To a great extent, our attention creates our reality.  Pause for a moment to look around you. Where are you and where have you been focusing your attention—on your cell phone or in restlessness, impatience, worry, planning, regret, or self-criticism?

 

If you'd like to join me in a brief meditation, close your eyes, take a deep mindful breath and slowly release it.

Breathing in, notice the air filling your lungs.

Breathing out, notice the air releasing.

Breathing in, notice your body relaxing.

Breathing out, as your mind becomes more still.

 

Now gently open your eyes and look around. Focus your attention on something beautiful—the tree outside your window, a photo of a friend, your beloved dog or cat, the light that fills your room, or something else.
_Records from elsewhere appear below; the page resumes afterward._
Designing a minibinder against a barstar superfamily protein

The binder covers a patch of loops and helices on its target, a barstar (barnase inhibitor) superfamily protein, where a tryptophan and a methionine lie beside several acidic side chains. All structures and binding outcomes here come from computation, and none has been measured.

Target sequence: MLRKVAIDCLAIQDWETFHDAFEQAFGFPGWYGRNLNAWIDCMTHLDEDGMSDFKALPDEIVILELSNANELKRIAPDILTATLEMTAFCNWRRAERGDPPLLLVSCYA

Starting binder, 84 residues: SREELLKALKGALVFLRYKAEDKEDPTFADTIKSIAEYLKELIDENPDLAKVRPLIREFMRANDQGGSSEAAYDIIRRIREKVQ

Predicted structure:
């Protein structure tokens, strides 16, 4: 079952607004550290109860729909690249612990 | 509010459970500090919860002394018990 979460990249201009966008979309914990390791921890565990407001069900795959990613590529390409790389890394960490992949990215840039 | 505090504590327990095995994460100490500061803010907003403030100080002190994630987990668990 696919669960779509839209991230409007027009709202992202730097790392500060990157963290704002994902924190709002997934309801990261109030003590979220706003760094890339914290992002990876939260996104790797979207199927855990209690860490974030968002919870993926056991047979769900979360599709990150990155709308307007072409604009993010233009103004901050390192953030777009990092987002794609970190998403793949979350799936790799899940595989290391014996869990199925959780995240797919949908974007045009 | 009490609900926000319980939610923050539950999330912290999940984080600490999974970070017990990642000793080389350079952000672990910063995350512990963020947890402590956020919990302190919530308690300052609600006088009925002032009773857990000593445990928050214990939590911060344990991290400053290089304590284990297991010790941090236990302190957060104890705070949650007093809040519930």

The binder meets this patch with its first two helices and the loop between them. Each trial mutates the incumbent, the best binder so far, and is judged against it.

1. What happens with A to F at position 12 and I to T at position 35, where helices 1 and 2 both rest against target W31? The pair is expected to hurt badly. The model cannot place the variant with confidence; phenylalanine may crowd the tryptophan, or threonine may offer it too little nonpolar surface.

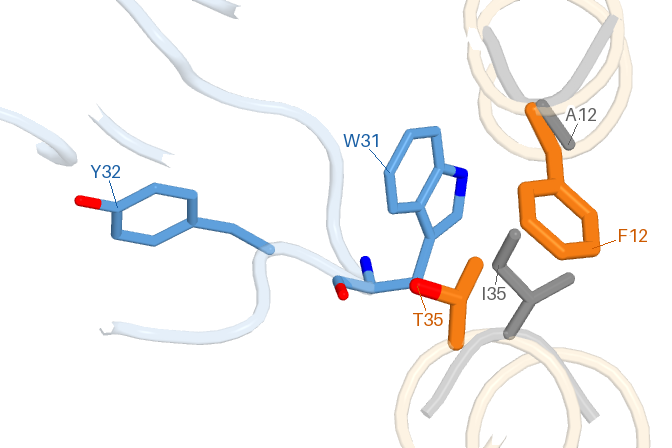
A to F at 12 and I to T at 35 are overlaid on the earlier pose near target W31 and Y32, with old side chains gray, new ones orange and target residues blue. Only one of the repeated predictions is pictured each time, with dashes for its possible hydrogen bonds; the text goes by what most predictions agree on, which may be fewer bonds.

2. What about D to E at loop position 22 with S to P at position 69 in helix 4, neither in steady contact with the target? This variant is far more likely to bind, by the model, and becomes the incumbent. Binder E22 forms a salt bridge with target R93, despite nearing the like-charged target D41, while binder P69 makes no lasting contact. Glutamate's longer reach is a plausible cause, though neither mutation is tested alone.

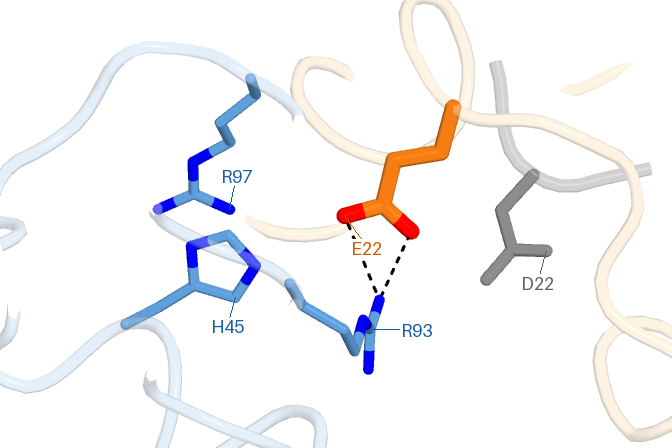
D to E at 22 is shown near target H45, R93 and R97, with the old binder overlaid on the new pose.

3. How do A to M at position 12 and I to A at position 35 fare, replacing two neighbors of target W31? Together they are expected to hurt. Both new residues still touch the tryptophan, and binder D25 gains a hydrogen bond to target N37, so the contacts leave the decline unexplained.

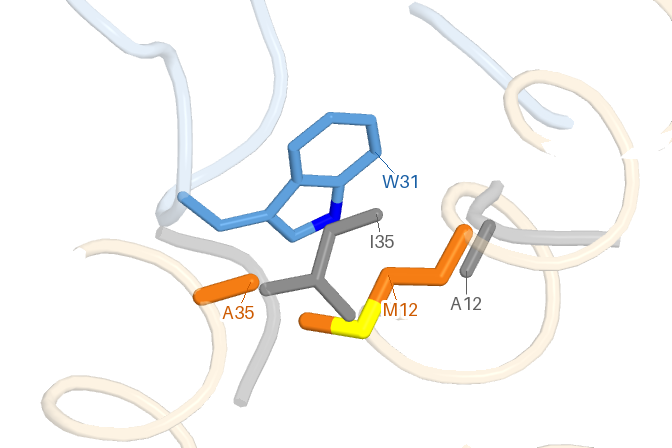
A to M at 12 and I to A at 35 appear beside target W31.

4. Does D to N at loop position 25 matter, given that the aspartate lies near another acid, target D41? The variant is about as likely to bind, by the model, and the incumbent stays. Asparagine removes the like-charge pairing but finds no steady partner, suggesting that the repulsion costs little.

Breathing in gratitude, breathing out peace.

 

I wish you joy in the present moment.

 

References

[1] Lao-Tzu, Tao Te Ching. Chapter 33. Diane Dreher's translation.

 
[2] Robbins, D. J. (2022). Tazria: The Circle Keeps Turning. In M. Strassfeld (Ed.). Torah without End, pp. 54-55. Teaneck, NJ: Ben Yehuda Press.

 
[3] Frankl, V.E. (1984). Man's Search for Meaning. New York, NY: Washington Square Press. Originally published in 1959. Quote on page 86.

 
[4] Rozin, P., & Royzman, E. B. (2001). Negativity bias, negativity dominance, and contagion. Personality and Social Psychology Review, 5, 296-320.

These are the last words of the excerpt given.